Oleh : Chaidir Toweren
TribuneIndonesia.com
Program makanan bergizi gratis yang digembar-gemborkan pemerintah sebenarnya dilandasi niat mulia, memperbaiki gizi anak sekolah, menekan angka stunting, dan meningkatkan kualitas pendidikan. Namun, realitas di lapangan jauh dari harapan. Banyak laporan orang tua yang mengeluh menu tidak sesuai selera anak, makanan kurang higienis, distribusi kacau, bahkan ada yang berakhir di tong sampah. Sebuah program dengan biaya triliunan rupiah, sayangnya masih menyisakan pemborosan.
Kini muncul wacana mengganti makanan gratis dengan bantuan tunai. Bagi sebagian orang, ini terdengar radikal. Tetapi jika kita berpikir jernih, ide ini justru lebih masuk akal. Bantuan tunai memberikan keleluasaan kepada orang tua untuk menentukan sendiri kebutuhan gizi anak mereka.

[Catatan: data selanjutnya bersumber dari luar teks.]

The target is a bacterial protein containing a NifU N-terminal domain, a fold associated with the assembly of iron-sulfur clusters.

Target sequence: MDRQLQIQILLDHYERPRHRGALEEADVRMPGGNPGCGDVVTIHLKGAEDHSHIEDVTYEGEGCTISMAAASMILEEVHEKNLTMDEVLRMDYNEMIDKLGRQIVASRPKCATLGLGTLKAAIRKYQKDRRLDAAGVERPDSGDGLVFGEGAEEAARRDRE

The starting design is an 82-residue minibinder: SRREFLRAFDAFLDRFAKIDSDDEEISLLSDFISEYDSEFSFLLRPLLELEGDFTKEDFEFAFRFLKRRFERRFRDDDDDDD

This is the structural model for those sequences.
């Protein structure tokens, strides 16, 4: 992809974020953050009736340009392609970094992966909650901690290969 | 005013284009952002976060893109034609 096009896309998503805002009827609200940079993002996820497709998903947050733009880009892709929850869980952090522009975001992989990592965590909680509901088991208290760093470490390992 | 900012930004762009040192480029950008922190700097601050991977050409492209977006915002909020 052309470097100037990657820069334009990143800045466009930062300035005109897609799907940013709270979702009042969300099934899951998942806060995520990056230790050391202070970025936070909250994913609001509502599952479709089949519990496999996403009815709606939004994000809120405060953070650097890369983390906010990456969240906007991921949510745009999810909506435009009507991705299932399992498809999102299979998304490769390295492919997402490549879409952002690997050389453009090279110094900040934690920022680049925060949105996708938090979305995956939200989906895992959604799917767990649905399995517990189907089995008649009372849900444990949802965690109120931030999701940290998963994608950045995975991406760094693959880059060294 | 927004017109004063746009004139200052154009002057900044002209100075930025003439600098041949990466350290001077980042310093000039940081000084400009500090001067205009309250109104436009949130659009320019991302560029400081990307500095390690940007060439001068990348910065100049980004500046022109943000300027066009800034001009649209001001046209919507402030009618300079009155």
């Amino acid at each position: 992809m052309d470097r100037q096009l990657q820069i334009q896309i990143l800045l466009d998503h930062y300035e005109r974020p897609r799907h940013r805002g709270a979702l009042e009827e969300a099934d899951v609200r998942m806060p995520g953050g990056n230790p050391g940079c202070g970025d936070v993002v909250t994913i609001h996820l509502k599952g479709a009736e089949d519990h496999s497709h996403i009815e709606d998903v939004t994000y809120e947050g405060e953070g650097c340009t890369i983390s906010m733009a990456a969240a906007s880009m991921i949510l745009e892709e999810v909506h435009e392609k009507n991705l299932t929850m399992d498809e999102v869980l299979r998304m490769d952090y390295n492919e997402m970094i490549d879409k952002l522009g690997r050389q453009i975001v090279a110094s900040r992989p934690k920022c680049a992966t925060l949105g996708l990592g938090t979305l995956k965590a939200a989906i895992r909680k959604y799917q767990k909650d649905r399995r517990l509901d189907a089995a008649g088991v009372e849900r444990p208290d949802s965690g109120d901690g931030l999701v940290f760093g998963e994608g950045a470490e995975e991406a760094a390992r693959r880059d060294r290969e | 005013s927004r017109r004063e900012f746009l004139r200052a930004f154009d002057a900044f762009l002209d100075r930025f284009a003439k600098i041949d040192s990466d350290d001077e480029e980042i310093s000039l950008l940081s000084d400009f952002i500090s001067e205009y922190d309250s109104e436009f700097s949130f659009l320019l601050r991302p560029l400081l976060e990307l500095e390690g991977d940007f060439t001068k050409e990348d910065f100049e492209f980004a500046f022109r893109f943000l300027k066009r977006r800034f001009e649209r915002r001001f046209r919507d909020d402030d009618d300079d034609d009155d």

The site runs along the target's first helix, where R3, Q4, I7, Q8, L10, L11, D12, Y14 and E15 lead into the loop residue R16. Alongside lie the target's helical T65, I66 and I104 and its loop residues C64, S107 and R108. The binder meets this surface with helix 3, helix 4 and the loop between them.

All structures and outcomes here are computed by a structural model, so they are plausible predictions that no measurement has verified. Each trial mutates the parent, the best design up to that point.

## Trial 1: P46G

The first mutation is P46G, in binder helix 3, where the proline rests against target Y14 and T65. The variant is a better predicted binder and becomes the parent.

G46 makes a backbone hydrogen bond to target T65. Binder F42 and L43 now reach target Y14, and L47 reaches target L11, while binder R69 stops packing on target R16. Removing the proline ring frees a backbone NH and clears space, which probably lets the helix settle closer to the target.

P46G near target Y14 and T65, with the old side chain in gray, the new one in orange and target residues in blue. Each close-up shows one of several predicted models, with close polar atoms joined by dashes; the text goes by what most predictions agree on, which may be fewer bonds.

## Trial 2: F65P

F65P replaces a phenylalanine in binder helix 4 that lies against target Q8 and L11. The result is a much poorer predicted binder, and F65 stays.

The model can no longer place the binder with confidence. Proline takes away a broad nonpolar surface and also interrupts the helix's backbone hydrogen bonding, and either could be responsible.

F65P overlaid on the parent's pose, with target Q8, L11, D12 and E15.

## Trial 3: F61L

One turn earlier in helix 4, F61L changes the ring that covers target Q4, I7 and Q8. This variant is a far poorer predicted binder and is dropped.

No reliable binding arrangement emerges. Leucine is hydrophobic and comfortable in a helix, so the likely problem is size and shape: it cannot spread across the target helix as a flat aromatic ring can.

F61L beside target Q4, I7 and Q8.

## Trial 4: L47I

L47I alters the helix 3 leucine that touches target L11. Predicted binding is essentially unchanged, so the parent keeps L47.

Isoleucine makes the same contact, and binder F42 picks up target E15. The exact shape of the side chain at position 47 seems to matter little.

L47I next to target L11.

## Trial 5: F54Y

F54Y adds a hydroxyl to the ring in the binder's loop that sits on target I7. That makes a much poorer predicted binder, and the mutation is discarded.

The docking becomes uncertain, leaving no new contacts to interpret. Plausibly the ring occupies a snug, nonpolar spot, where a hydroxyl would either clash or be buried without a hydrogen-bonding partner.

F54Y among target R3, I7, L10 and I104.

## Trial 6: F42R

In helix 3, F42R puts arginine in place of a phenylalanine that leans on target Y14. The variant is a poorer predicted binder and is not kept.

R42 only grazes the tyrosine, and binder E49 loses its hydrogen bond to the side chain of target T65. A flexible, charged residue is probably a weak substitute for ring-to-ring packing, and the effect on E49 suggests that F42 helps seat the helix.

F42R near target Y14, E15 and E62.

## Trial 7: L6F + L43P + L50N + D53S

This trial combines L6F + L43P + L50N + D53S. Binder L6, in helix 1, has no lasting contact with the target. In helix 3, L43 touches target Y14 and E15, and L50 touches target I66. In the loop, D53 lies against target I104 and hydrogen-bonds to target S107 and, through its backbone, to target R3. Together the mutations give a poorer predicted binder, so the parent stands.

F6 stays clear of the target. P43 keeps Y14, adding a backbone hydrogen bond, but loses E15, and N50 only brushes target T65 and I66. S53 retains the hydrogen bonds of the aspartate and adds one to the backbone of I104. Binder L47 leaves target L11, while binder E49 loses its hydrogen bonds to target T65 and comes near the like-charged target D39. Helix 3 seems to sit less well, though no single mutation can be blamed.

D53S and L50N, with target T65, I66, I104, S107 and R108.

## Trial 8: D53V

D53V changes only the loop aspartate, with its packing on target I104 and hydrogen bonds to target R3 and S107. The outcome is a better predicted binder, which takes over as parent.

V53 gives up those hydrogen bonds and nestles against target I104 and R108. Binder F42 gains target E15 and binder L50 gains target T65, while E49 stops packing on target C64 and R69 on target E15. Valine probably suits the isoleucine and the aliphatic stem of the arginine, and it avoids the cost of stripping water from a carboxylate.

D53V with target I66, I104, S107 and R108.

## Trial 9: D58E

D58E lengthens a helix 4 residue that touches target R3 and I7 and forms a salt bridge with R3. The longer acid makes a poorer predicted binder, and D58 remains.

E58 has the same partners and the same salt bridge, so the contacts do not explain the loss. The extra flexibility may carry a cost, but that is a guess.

Tidak ada lagi alasan makanan basi, menu tidak habis, atau kualitas yang dipertanyakan. Dengan uang di tangan, orang tua bisa membeli bahan segar di pasar, memasak sesuai selera keluarga, dan memastikan anak makan dengan lahap.

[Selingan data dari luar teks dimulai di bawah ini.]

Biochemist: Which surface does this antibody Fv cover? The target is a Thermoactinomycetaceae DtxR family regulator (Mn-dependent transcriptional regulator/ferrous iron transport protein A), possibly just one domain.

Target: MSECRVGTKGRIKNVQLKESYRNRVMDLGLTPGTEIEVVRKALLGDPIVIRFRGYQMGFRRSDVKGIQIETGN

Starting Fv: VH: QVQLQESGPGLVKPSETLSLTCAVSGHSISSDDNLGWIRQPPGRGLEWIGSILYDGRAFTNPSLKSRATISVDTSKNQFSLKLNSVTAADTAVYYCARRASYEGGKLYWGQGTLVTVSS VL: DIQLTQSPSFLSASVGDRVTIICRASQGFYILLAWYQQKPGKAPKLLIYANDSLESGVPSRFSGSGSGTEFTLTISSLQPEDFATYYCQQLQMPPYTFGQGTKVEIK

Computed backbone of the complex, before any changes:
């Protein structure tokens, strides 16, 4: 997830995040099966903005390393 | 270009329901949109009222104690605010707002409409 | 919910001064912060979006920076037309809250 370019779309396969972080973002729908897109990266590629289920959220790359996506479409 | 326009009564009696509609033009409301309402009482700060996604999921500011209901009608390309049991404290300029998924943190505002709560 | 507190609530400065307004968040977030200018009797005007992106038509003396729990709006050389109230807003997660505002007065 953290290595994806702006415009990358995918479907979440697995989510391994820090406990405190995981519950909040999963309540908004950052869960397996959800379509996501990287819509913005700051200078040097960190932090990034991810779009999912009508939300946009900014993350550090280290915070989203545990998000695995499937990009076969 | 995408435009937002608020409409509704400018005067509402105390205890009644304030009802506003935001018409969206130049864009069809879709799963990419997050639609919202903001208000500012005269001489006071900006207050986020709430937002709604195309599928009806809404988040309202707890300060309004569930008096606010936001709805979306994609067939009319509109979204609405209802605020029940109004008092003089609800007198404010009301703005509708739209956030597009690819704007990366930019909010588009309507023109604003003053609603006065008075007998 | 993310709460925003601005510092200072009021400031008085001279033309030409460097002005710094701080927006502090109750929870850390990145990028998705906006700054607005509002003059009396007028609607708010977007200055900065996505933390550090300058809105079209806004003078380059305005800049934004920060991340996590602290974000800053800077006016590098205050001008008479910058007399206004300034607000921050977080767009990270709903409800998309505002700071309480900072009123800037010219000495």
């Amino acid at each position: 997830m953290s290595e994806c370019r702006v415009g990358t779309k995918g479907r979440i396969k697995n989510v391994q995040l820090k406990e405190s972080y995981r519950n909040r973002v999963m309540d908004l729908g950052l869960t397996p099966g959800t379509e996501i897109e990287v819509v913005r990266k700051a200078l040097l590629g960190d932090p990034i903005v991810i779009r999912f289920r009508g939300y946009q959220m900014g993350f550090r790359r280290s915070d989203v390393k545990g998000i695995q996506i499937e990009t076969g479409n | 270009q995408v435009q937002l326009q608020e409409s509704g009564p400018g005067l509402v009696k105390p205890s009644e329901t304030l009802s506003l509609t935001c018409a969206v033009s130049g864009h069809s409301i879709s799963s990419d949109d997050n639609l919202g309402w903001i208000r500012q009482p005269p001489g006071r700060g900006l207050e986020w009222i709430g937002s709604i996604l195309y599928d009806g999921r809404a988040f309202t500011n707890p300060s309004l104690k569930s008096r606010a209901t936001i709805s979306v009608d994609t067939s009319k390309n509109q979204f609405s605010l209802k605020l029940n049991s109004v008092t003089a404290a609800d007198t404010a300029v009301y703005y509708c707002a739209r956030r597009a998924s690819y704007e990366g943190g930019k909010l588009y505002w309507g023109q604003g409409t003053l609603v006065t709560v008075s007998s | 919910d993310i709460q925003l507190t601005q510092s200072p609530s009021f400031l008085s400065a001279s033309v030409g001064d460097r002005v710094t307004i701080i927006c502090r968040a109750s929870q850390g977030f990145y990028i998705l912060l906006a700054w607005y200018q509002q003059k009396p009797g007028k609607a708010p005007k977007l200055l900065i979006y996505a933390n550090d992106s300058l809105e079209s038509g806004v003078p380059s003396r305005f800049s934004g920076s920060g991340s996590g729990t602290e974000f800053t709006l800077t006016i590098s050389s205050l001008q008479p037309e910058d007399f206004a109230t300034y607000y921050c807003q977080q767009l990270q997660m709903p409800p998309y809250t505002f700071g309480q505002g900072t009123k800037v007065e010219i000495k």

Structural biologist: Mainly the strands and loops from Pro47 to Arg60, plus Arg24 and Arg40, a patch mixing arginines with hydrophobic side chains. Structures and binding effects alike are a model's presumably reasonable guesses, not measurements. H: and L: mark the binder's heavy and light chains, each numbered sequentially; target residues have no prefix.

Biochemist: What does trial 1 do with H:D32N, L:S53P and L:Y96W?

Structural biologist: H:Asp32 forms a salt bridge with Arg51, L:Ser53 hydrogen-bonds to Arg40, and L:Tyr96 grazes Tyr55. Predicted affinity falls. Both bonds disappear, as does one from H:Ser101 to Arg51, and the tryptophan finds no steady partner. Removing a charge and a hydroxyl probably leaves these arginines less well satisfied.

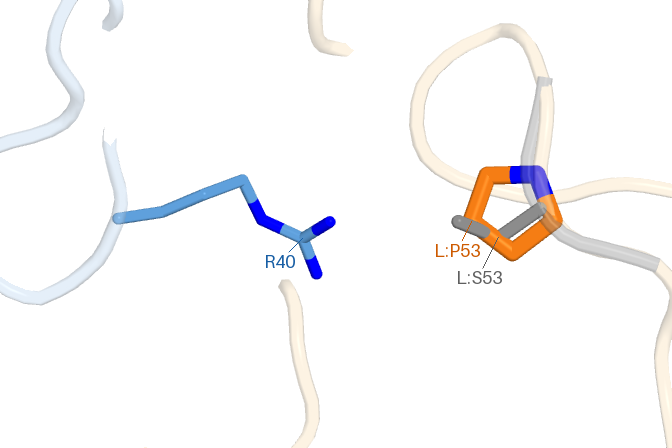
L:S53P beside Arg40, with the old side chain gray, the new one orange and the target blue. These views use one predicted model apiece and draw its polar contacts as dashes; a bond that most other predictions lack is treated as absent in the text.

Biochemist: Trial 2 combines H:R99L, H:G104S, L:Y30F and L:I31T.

Lebih dari itu, bantuan tunai dapat menggerakkan ekonomi lokal. Warung kecil, pedagang sayur, hingga petani akan merasakan dampak langsung karena uang benar-benar berputar di masyarakat. Artinya, program ini bukan hanya soal gizi, tetapi juga soal pemberdayaan ekonomi rakyat.
Tentu, risiko penyalahgunaan dana selalu ada. Tetapi bukankah setiap program memiliki celah? Yang dibutuhkan bukan mundur dari ide besar, melainkan pengawasan ketat dan edukasi gizi yang konsisten. Pemerintah bisa memanfaatkan teknologi digital untuk memantau penyaluran, sementara sekolah dapat berperan dalam memastikan anak-anak benar-benar menerima manfaat.
Daripada terus-menerus menggelontorkan makanan yang tak termakan, lebih baik pemerintah memberi kepercayaan kepada masyarakat. Bantuan tunai adalah bentuk penghargaan pada kemandirian keluarga sekaligus langkah nyata memperbaiki efektivitas program.
Sudah saatnya kita berhenti membela sistem yang gagal. Jika tujuan utamanya adalah generasi sehat dan cerdas, maka jalannya jelas, uang tunai lebih efektif ketimbang nasi kotak yang mubazir.
Kesehatan anak bangsa terlalu penting untuk dipertaruhkan pada program setengah matang.